Contact-tracing in cultural evolution: a Bayesian mixture model to detect geographic areas of language contact

Rik van Gijn, Barbara Sonnenhauser, Anastasia Escher, Robert Weibel, Pieter Muysken and Balthasar Bickel introduces a novel algorithm for Bayesian clustering in the presence of confounding effects, and shows how it can be used to trace areas of possible spatial contact between different languages. https://doi.org/10.1098/rsif.2020.1031
 

Abstract

When speakers of different languages interact, they are likely to influence each other: contact leaves traces in the linguistic record, which in turn can reveal geographical areas of past human interaction and migration. However, other factors may contribute to similarities between languages. Inheritance from a shared ancestral language and universal preference for a linguistic property may both overshadow contact signals. How can we find geographical contact areas in language data, while accounting for the confounding effects of inheritance and universal preference? We present sBayes, an algorithm for Bayesian clustering in the presence of confounding effects. The algorithm learns which similarities are better explained by confounders, and which are due to contact effects.

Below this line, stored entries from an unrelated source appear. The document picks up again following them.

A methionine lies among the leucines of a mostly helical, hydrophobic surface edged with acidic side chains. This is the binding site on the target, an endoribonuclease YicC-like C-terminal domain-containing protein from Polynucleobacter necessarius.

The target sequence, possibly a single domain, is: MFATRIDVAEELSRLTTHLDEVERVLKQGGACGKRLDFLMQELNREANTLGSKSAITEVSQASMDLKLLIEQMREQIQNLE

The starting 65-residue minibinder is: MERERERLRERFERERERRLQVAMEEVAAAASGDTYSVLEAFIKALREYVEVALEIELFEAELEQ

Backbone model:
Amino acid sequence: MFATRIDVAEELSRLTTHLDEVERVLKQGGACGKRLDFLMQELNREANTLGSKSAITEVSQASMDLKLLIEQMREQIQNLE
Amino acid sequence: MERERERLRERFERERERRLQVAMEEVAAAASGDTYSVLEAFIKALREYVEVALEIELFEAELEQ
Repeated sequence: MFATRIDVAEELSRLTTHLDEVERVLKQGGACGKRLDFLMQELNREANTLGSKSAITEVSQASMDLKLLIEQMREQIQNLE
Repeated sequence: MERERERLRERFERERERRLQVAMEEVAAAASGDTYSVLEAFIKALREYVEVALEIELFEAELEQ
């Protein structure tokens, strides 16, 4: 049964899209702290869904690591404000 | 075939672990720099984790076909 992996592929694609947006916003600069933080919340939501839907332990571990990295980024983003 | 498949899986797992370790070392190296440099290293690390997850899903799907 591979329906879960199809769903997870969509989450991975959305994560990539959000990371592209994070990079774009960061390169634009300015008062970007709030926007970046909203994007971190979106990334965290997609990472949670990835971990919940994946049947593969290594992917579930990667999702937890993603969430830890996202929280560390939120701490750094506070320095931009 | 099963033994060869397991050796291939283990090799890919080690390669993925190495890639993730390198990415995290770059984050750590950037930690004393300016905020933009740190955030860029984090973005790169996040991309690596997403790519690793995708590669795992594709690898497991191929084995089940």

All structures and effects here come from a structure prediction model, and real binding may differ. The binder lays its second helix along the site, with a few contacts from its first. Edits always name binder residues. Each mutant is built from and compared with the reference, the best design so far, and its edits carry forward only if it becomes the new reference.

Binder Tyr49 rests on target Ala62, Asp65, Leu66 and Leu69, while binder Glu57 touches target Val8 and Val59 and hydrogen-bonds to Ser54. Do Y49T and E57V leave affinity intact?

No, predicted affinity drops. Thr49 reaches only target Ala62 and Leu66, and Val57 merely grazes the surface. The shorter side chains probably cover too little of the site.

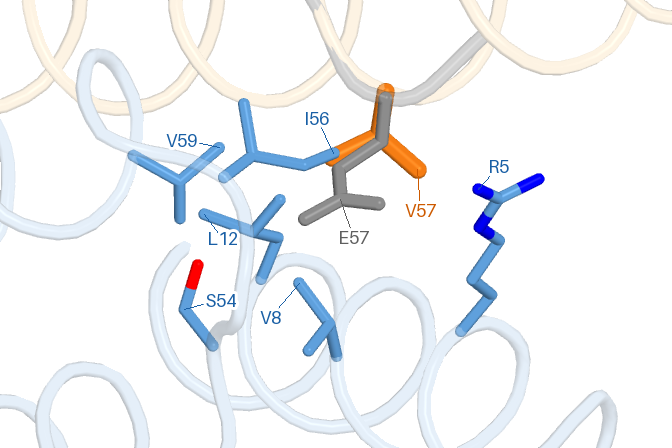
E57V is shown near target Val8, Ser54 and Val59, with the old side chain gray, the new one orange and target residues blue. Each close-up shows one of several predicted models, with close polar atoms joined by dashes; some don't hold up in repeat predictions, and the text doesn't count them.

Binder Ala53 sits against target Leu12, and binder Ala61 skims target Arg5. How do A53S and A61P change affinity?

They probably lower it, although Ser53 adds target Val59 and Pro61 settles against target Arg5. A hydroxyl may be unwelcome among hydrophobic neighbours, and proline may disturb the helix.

Contact areas are free to take any shape or size, but an explicit geographical prior ensures their spatial coherence. We test sBayes on simulated data and apply it in two case studies to reveal language contact in South America and the Balkans. Our results are supported by findings from previous studies. While we focus on detecting language contact, the method can also be used to uncover other traces of shared history in cultural evolution, and more generally, to reveal latent spatial clusters in the presence of confounders.